孟子曰:“夏曰校,殷曰序,周曰庠,学则三代共之。”《滕文公上》。《学记》曰:“古之教者,家有塾,党有庠,术有序,国有学。”学者大学,塾者贵族之小学;校、庠、序皆平民之学也。《书传》曰:“大夫七十而致仕,老于乡里。大夫为父师,士为少师。耰耝已藏,祈乐已入,岁事毕,余子皆入学。”《公羊解诂》曰:“一里八十户,八家共一巷。中里为校室,选其耆老有高德者,名曰父老。十月事讫,父老教于校室。八岁者学小学,十五者学大学。
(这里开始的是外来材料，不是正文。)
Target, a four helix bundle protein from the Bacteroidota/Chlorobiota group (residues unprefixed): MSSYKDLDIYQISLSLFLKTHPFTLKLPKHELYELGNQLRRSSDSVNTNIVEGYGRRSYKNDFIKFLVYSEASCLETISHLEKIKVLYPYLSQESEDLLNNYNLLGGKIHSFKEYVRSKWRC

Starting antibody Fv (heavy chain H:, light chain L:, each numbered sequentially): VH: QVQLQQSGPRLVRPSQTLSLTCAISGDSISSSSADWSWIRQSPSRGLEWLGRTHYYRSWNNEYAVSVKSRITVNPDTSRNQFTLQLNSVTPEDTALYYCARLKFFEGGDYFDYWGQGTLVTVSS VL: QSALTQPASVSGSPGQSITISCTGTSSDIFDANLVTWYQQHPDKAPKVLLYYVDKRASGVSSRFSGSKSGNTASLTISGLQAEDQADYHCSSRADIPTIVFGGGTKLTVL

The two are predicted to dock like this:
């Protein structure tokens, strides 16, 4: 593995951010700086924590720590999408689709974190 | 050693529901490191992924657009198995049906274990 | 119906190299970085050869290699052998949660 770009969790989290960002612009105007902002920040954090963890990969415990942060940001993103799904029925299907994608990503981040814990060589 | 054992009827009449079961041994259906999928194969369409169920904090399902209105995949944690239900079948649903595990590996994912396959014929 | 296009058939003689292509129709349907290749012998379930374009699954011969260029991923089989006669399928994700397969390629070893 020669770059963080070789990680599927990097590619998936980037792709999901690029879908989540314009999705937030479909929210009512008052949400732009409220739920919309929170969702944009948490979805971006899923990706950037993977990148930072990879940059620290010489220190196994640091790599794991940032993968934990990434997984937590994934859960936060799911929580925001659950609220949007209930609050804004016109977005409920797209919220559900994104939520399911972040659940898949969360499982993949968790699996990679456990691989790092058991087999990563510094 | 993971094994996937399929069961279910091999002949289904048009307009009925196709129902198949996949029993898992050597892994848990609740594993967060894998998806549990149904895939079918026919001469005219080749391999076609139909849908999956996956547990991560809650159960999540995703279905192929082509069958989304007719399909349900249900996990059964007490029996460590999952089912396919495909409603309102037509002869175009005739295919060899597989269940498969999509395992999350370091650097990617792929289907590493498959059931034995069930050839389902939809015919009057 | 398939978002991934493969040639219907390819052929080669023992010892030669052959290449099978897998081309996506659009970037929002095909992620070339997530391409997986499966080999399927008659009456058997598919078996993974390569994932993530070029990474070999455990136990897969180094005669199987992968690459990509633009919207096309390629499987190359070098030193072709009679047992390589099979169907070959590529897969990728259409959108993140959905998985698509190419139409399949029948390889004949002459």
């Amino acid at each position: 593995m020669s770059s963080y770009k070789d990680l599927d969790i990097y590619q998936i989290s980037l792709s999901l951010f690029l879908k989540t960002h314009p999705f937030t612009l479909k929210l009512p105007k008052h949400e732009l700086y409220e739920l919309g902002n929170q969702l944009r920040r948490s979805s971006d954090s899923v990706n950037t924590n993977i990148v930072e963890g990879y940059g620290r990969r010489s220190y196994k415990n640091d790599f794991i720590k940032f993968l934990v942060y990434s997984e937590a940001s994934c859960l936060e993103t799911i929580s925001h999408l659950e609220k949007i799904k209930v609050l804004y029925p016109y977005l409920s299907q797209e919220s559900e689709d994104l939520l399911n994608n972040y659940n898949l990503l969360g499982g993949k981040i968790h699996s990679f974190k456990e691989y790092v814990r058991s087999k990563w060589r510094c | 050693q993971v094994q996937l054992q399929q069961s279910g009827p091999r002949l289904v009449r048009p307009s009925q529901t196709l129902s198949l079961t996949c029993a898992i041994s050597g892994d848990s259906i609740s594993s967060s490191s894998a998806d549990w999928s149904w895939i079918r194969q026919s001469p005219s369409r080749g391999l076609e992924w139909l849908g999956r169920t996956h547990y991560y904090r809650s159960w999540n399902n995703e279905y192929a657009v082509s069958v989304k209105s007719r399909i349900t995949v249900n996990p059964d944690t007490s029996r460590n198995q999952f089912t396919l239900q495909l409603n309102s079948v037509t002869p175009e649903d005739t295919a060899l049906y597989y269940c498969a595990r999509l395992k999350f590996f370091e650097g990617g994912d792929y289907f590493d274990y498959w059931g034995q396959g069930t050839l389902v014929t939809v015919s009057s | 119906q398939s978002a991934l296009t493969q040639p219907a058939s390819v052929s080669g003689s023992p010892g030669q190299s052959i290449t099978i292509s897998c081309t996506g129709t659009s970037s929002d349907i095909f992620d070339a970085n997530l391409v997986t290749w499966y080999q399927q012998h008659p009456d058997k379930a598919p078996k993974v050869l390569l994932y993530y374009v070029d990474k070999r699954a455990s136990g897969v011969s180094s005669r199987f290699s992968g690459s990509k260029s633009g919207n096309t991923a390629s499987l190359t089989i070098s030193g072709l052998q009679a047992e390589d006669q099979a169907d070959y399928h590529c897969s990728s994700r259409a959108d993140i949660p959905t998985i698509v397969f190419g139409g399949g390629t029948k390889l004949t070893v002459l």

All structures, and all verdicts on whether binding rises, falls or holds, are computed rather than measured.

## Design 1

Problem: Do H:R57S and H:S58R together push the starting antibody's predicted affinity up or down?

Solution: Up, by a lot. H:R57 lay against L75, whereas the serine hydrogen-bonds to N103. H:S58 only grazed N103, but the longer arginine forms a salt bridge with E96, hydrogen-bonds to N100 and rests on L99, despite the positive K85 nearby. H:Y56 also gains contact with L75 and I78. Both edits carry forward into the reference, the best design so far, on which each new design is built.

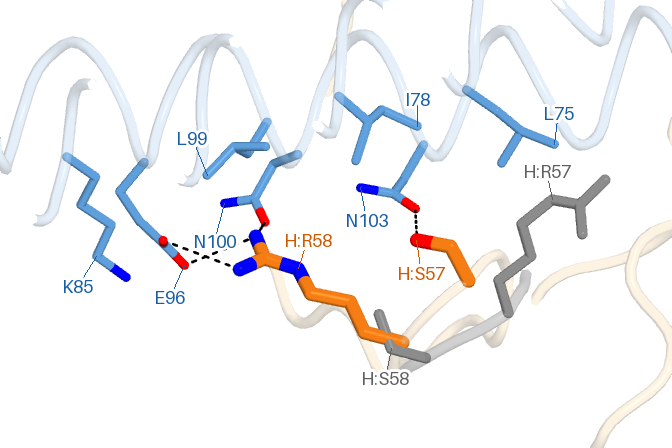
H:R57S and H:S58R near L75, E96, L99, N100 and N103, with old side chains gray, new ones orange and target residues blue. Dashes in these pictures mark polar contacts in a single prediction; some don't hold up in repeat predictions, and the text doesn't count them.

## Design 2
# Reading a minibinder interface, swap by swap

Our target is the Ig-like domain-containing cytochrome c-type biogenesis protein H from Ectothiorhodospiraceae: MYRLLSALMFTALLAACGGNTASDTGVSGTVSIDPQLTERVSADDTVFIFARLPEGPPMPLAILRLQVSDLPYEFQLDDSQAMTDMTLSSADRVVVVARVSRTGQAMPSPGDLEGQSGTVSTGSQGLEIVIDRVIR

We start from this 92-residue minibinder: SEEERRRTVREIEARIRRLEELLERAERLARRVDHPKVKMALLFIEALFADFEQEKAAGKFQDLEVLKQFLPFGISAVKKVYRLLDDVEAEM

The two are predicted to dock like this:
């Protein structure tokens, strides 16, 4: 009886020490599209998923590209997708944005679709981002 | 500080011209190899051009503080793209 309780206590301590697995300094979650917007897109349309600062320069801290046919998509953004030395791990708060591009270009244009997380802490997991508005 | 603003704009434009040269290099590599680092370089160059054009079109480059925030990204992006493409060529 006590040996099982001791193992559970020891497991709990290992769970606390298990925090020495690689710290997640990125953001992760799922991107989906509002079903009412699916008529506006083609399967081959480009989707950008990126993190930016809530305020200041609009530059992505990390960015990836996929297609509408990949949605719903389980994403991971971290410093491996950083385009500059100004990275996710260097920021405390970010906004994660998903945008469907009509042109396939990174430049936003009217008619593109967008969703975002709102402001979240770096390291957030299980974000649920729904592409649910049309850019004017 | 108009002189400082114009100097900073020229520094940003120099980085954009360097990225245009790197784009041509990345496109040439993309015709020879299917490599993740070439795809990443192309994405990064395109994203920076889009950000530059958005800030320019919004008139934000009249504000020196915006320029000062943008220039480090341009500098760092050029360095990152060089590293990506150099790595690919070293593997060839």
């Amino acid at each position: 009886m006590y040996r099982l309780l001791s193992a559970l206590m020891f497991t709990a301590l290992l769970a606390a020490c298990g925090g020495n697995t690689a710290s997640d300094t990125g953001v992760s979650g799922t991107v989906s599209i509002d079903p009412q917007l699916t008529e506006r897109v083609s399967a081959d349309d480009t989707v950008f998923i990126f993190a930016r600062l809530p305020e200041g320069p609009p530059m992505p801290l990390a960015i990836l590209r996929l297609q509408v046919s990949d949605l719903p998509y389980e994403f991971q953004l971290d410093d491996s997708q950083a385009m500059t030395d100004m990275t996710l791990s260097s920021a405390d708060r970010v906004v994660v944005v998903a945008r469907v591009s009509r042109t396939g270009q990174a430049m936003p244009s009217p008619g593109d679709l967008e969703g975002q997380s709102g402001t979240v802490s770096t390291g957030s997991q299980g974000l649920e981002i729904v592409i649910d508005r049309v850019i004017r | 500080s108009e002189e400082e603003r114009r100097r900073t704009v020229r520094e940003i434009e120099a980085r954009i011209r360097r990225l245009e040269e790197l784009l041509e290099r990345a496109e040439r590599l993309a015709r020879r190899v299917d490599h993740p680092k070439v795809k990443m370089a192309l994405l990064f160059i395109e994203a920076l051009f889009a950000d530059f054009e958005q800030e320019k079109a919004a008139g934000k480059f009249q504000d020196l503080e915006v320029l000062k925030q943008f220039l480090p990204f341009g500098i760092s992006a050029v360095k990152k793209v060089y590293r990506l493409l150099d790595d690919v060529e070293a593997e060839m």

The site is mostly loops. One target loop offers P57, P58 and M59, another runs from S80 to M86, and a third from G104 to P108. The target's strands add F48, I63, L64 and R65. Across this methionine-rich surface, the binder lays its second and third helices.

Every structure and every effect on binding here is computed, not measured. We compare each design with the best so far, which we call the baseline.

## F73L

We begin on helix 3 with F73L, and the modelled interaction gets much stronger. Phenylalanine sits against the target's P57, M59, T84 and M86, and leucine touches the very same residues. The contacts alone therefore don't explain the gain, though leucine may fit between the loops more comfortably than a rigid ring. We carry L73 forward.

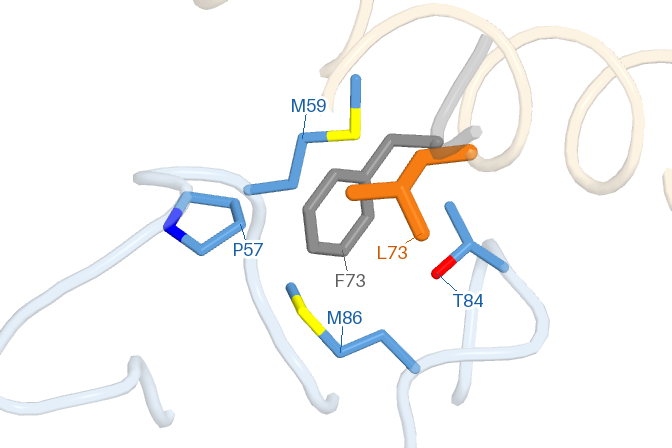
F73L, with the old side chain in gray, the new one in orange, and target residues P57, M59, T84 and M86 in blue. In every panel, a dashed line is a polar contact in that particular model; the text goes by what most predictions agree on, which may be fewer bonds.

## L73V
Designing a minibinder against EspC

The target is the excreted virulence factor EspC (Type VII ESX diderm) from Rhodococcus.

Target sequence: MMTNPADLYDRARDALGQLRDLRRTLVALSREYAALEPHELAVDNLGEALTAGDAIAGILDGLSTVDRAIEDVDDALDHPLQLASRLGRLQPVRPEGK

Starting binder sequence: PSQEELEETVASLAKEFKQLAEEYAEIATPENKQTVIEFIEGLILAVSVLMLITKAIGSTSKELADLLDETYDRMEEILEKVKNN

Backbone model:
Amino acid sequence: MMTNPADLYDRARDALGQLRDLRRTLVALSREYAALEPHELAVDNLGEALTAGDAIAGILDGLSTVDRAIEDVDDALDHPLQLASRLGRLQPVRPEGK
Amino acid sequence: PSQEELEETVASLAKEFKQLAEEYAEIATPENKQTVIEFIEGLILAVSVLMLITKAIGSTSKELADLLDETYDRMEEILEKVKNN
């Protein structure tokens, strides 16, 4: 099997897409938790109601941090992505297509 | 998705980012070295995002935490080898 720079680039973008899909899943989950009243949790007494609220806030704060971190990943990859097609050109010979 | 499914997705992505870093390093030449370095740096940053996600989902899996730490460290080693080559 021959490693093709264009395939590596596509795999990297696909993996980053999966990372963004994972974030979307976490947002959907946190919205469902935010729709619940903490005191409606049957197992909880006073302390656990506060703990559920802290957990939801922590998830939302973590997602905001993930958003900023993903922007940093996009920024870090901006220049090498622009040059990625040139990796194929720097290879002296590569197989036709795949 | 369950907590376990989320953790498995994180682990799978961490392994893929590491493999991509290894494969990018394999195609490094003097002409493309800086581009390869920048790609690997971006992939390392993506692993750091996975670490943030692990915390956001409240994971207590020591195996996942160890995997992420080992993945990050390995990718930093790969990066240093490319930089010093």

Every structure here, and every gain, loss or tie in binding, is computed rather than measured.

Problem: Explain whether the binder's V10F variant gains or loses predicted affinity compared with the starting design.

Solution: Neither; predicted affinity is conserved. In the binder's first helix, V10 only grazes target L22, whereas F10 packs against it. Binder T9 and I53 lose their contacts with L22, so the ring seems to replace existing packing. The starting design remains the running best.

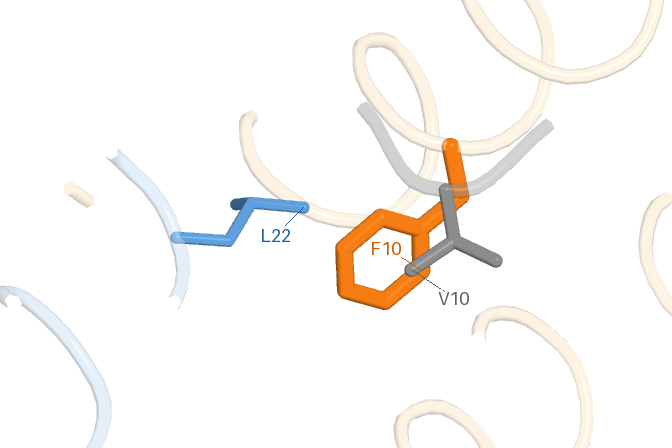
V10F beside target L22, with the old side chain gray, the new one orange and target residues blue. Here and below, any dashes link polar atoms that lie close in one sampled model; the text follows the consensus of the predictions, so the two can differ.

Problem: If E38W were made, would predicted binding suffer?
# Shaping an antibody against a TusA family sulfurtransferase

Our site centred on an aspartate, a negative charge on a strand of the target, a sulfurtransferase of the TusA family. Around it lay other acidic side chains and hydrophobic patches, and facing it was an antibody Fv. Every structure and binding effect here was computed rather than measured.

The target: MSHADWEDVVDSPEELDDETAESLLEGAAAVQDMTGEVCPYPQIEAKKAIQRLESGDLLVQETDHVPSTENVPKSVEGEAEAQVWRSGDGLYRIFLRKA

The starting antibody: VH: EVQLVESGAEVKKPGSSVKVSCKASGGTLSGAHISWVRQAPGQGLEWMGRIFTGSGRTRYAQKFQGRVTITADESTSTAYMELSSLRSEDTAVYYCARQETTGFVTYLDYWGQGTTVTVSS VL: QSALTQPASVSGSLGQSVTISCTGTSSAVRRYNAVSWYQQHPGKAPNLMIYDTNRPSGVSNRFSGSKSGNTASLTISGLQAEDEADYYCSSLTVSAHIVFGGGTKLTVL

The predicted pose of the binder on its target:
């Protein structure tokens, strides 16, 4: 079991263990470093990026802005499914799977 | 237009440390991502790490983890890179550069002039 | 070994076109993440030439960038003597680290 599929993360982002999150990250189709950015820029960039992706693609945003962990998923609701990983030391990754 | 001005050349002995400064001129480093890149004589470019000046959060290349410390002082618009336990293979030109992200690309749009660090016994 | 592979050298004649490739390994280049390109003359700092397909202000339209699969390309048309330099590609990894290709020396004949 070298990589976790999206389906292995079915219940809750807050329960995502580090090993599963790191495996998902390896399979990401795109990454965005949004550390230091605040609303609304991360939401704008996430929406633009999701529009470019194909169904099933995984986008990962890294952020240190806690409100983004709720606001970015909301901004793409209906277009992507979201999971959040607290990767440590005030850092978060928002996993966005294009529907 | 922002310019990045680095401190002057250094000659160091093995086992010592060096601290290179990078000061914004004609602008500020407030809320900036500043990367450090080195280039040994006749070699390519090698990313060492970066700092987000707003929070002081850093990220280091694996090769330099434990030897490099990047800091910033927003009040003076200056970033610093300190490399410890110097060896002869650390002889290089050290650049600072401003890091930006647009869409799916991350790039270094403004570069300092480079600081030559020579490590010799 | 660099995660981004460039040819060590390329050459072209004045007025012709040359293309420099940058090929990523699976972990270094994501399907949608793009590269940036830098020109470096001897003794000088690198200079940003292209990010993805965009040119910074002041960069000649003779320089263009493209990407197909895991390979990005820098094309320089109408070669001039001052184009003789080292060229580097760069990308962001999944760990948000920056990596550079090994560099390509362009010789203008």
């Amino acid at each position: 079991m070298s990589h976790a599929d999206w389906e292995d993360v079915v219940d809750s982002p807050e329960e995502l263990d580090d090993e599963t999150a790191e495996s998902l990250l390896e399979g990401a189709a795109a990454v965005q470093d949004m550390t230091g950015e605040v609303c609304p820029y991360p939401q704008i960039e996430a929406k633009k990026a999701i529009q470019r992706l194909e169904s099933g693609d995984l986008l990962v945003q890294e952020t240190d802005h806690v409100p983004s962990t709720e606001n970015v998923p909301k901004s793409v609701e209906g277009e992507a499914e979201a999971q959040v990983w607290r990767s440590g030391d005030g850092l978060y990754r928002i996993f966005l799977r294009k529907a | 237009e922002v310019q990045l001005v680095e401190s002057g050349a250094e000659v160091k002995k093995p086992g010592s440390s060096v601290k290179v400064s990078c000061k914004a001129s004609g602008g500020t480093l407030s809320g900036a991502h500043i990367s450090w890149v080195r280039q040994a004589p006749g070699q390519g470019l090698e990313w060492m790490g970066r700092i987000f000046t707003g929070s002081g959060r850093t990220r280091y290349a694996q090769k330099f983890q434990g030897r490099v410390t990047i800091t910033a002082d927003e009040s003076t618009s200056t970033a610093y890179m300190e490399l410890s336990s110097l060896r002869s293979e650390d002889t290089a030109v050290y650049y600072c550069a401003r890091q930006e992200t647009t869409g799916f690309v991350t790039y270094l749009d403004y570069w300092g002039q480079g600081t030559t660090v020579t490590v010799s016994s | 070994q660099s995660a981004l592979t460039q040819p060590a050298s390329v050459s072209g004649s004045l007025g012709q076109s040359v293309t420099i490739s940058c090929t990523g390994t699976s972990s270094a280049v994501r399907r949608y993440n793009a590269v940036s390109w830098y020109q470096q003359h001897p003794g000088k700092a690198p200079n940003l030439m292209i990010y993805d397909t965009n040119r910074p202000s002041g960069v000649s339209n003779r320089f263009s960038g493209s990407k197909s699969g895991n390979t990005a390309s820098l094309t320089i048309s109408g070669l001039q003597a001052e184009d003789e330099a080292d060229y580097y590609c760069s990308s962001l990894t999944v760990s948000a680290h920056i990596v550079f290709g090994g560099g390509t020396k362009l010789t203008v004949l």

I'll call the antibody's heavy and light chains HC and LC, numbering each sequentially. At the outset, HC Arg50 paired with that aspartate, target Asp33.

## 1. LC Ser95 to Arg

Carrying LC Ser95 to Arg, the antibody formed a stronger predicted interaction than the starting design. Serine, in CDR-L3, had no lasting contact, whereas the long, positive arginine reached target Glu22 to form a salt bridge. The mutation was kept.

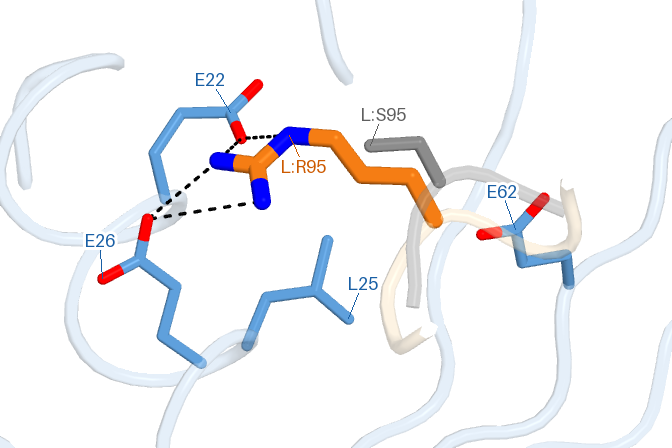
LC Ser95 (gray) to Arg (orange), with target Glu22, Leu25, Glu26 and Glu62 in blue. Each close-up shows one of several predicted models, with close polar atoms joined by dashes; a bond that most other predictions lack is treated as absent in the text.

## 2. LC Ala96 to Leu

”宣公十五年。孟子所谓:“校者,教也。”又曰:“序者,射也;庠者,养也。”盖行乡射及乡饮酒礼之地。子曰:“君子无所争,必也射乎?揖让而升,下而饮,其争也君子。”《礼记·射义》,又见《论语·季氏》。又曰:“吾观于乡,而知王道之易易也。主人亲速宾及介,而众宾自从之;至于门外,拜宾及介,而众宾自入;贵贱之义别矣。三揖至于阶,三让以宾升,拜至献酬辞让之节繁;及介省矣;至于众宾,升受,坐祭,立饮,不酢而降;隆杀之义辨矣。工人,升歌三终,主人献之;笙入三终,主人献之;间歌三终,合乐三终,工告乐备,遂出;一人扬觯,乃立司正焉:知其能和乐而不流也。宾酬主人,主人酬介,介酬众宾,少长以齿,终于沃洗者焉:知其能弟长而无遗矣。降,说屦升坐,修爵无数,饮酒之节,朝不废朝,莫不废夕。宾出,主人拜送,节文终遂焉,知其能安燕而不乱也。贵贱明,隆杀辨,和乐而不流,弟长而无遗,安燕而不乱,此五行者,足以正身安国矣;彼国安而天下安;故曰:吾观于乡,而知王道之易易也。”《礼记·乡饮酒义》。盖所谓庠序者,乃行礼观化之地,不徒非读书之处,并非设教之所也。《文王世子》曰:“行一物而三善皆得者,惟世子而已,其齿于学之谓也。故世子齿于学,国人观之曰:将君我,而与我齿让,何也?曰:有父在则礼然,然而众知父子之道矣。其二日:将君我,而与我齿让,何也?曰:有君在则礼然,然而众著于君臣之义也。其三日:将君我,而与我齿让,何也?曰:长长也,然而众知长幼之节矣。”则大学亦未尝不以行礼观化为重也。故曰:“强不犯弱,众不暴寡,此由大学来者也。”《祭义》。世岂有空言而可以立教者哉?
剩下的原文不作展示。